▸ **RECORDS FOR THE EXERCISE**

_ _ _

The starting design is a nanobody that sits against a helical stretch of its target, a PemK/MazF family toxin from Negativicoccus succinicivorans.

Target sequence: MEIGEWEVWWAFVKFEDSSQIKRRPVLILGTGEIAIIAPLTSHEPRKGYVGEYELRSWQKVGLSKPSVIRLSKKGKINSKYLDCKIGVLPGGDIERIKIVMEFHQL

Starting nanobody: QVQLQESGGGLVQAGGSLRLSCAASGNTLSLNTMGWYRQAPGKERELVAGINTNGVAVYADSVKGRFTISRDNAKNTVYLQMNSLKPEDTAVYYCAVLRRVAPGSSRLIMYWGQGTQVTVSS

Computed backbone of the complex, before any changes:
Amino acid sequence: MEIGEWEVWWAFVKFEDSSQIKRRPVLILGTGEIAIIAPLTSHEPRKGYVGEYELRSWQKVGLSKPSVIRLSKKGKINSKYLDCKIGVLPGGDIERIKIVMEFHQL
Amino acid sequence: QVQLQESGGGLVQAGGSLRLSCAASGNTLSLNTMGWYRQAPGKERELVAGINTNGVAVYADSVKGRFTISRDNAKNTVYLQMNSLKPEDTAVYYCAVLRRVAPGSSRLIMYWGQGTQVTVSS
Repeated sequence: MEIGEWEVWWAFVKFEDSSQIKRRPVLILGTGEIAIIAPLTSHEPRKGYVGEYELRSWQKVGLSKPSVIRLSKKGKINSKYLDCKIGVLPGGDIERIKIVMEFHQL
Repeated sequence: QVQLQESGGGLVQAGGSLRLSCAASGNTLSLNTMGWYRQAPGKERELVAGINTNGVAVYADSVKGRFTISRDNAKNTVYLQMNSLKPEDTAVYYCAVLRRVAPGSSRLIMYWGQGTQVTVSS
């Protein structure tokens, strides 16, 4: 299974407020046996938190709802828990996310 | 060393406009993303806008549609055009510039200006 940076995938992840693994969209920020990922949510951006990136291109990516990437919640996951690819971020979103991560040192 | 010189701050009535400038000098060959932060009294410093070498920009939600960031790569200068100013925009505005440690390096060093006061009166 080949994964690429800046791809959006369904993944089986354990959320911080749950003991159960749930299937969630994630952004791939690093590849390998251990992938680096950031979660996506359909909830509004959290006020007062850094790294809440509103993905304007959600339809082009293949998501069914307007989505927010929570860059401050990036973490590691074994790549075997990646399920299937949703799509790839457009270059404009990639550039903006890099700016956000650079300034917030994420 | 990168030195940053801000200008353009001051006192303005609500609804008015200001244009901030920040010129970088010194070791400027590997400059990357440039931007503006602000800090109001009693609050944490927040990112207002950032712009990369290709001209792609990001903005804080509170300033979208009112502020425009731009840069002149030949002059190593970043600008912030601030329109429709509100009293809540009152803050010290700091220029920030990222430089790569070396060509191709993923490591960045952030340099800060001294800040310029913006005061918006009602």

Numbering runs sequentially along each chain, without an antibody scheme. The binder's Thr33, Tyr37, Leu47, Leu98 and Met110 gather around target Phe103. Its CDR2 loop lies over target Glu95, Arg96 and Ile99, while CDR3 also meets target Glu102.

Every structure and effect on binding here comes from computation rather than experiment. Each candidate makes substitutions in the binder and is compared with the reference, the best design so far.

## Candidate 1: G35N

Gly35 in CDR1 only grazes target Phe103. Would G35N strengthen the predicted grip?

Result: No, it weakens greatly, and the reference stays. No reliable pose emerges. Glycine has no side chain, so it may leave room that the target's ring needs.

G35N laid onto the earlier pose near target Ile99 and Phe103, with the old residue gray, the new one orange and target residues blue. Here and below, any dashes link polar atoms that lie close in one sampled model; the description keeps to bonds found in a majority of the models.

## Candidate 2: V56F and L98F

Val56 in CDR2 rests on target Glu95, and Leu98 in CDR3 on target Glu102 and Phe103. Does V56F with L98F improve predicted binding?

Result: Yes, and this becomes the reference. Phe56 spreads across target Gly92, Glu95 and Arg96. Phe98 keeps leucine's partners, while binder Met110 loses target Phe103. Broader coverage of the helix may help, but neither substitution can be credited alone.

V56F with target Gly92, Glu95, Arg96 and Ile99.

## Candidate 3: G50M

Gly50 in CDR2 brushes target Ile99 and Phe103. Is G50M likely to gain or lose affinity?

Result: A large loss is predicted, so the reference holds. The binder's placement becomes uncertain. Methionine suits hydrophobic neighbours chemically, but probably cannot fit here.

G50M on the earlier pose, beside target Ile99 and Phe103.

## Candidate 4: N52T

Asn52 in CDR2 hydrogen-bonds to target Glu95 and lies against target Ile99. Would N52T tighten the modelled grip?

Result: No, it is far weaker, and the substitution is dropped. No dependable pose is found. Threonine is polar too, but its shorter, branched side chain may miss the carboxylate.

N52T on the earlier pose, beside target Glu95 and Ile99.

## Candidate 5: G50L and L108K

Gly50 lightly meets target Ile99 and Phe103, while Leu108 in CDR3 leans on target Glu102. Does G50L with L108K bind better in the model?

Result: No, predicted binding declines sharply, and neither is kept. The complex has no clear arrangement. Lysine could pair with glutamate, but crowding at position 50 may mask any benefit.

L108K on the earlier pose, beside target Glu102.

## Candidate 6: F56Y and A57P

_ _ _

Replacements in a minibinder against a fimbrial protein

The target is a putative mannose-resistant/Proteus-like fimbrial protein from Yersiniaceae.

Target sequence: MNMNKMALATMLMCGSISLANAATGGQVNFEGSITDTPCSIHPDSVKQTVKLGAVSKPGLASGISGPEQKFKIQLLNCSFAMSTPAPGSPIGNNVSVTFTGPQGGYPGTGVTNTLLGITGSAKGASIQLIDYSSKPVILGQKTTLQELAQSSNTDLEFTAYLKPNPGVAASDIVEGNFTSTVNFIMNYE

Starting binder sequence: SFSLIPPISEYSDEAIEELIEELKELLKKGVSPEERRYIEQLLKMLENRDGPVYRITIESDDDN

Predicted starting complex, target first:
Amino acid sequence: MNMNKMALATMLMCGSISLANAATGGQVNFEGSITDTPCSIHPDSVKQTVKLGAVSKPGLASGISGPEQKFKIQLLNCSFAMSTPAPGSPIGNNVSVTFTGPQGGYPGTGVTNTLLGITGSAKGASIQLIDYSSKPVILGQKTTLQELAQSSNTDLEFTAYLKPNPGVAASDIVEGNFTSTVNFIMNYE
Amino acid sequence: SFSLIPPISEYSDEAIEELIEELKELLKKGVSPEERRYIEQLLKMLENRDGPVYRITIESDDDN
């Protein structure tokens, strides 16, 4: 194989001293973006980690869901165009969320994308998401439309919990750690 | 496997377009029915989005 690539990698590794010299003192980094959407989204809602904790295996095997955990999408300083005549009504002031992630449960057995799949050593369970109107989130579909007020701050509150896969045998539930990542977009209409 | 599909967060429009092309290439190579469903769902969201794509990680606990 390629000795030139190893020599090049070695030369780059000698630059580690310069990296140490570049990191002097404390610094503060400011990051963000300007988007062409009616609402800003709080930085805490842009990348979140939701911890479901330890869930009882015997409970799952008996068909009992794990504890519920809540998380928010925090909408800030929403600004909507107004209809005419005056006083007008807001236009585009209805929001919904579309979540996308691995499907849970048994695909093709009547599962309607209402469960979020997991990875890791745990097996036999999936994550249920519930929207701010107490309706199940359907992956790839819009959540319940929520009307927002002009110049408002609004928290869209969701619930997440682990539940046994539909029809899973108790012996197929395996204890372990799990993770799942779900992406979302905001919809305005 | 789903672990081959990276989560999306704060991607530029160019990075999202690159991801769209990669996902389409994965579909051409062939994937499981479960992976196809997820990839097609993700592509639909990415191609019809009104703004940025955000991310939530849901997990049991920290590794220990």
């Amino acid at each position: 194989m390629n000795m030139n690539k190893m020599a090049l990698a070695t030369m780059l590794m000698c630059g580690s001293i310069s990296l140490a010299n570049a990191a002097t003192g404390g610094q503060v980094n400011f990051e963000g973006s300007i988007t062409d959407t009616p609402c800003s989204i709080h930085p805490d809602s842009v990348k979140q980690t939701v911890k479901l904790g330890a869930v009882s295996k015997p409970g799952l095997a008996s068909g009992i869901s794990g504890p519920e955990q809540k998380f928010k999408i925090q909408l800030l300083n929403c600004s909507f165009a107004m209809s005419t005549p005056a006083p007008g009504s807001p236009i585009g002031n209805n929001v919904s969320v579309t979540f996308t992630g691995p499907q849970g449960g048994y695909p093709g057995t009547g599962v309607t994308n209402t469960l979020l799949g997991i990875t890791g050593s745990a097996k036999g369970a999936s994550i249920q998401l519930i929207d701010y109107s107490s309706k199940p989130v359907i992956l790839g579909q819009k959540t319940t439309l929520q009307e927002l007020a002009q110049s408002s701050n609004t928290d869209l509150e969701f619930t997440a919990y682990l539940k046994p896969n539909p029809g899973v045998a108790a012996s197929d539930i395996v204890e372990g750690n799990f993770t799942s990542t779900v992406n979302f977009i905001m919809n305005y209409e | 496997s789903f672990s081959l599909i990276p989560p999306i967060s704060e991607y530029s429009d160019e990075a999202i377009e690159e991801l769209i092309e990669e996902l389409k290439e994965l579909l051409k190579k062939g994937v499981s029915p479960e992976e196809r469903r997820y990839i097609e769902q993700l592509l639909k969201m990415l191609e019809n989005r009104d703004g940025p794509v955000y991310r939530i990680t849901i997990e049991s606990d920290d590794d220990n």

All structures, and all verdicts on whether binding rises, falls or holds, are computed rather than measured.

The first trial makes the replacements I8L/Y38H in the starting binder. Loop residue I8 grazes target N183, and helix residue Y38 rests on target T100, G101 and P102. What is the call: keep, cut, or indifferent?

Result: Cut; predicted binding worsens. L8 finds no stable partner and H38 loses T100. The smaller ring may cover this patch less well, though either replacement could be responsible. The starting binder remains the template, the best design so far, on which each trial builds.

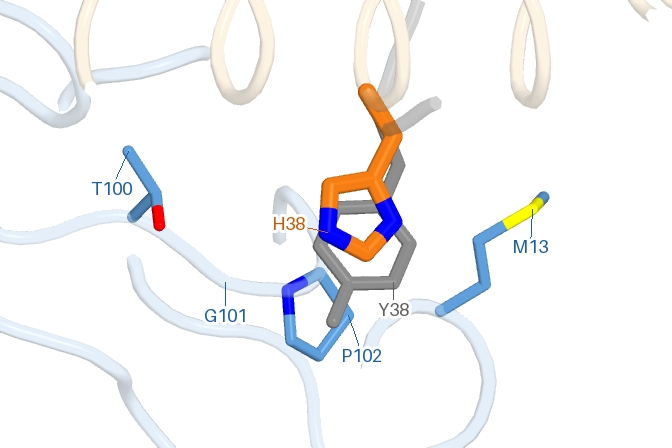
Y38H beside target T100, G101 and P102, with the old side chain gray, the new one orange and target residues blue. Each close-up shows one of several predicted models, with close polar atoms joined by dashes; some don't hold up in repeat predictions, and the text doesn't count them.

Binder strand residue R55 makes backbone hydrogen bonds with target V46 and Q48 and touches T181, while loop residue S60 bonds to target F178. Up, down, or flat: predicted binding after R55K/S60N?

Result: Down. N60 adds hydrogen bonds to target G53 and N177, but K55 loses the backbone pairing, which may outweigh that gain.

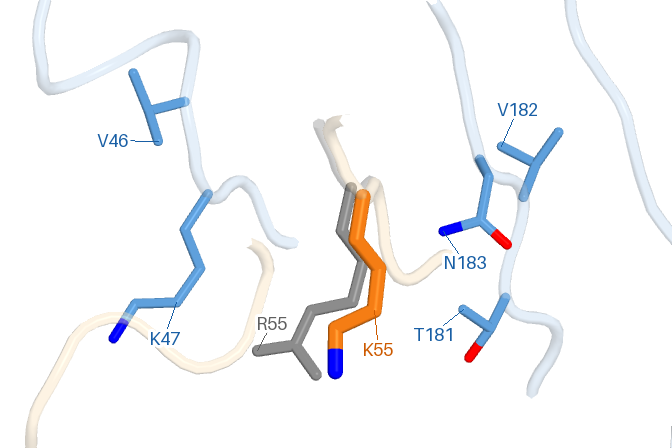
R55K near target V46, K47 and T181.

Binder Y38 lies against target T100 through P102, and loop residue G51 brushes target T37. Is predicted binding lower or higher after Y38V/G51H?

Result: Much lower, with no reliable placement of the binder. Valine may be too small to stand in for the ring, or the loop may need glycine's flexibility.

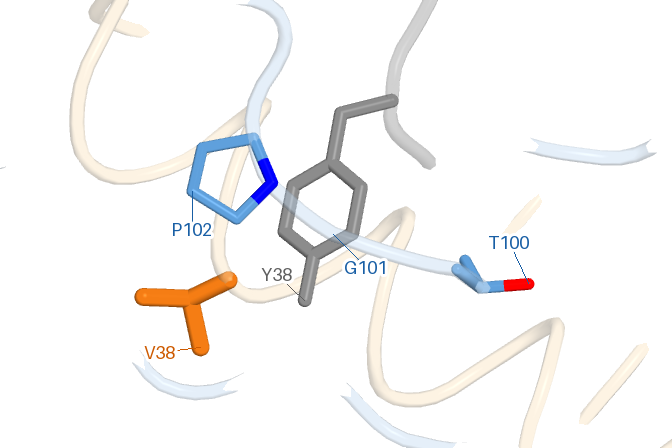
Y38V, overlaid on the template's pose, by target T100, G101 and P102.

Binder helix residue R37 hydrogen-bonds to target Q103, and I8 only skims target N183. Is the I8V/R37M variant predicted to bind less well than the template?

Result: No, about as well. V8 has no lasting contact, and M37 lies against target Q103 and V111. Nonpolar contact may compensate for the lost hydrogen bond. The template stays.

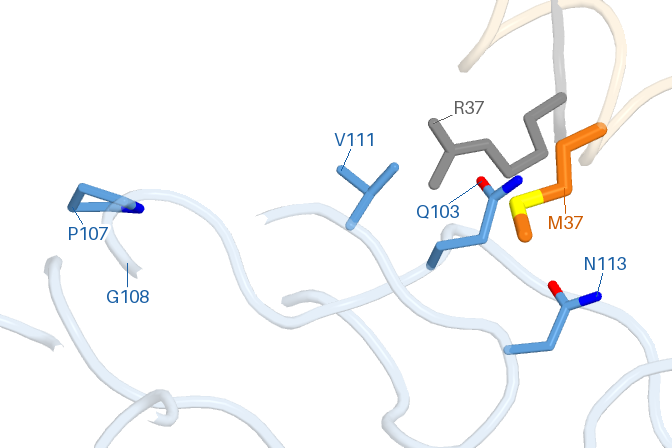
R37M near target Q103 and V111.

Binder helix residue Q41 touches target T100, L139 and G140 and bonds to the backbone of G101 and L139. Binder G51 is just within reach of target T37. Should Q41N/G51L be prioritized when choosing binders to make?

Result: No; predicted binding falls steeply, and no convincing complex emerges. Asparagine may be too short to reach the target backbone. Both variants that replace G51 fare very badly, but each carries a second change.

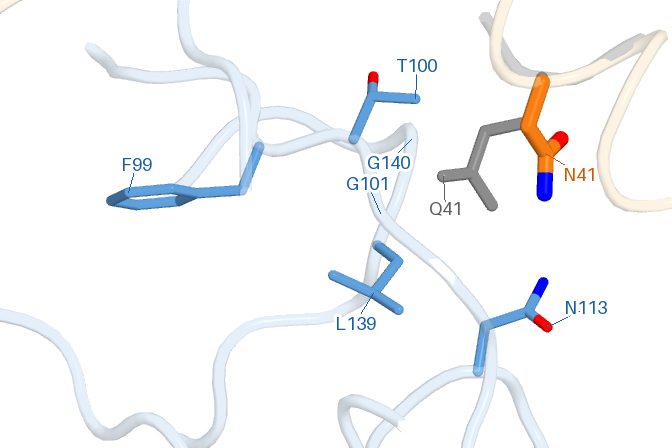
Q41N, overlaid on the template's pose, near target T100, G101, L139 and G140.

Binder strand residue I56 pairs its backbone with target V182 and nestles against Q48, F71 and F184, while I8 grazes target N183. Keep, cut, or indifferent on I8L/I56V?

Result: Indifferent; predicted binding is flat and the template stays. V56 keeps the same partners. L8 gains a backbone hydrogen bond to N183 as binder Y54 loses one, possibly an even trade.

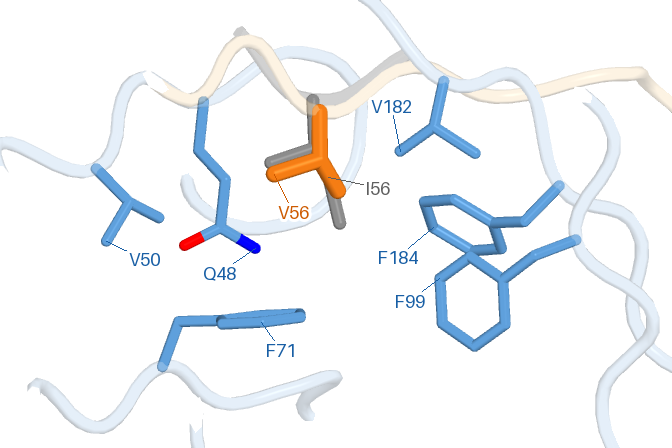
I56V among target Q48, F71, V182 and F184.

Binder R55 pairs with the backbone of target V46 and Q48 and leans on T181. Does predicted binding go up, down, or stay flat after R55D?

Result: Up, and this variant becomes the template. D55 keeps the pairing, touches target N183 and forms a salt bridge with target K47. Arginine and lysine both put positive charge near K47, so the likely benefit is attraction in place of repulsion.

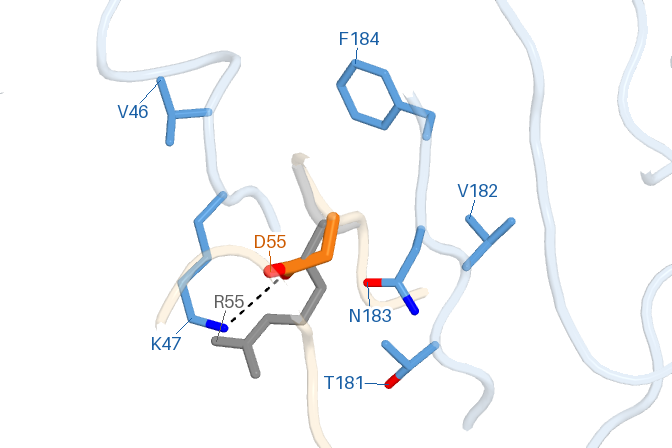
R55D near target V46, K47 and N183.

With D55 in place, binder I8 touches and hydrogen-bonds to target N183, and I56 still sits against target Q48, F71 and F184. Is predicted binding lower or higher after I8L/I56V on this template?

_ _ _

▸ **REQUIRED ACTION**
Look through the entries above; copy every line holding the string "Would".

▸ **OUTPUT FOR THIS TASK**
Gly35 in CDR1 only grazes target Phe103. Would G35N strengthen the predicted grip?
Asn52 in CDR2 hydrogen-bonds to target Glu95 and lies against target Ile99. Would N52T tighten the modelled grip?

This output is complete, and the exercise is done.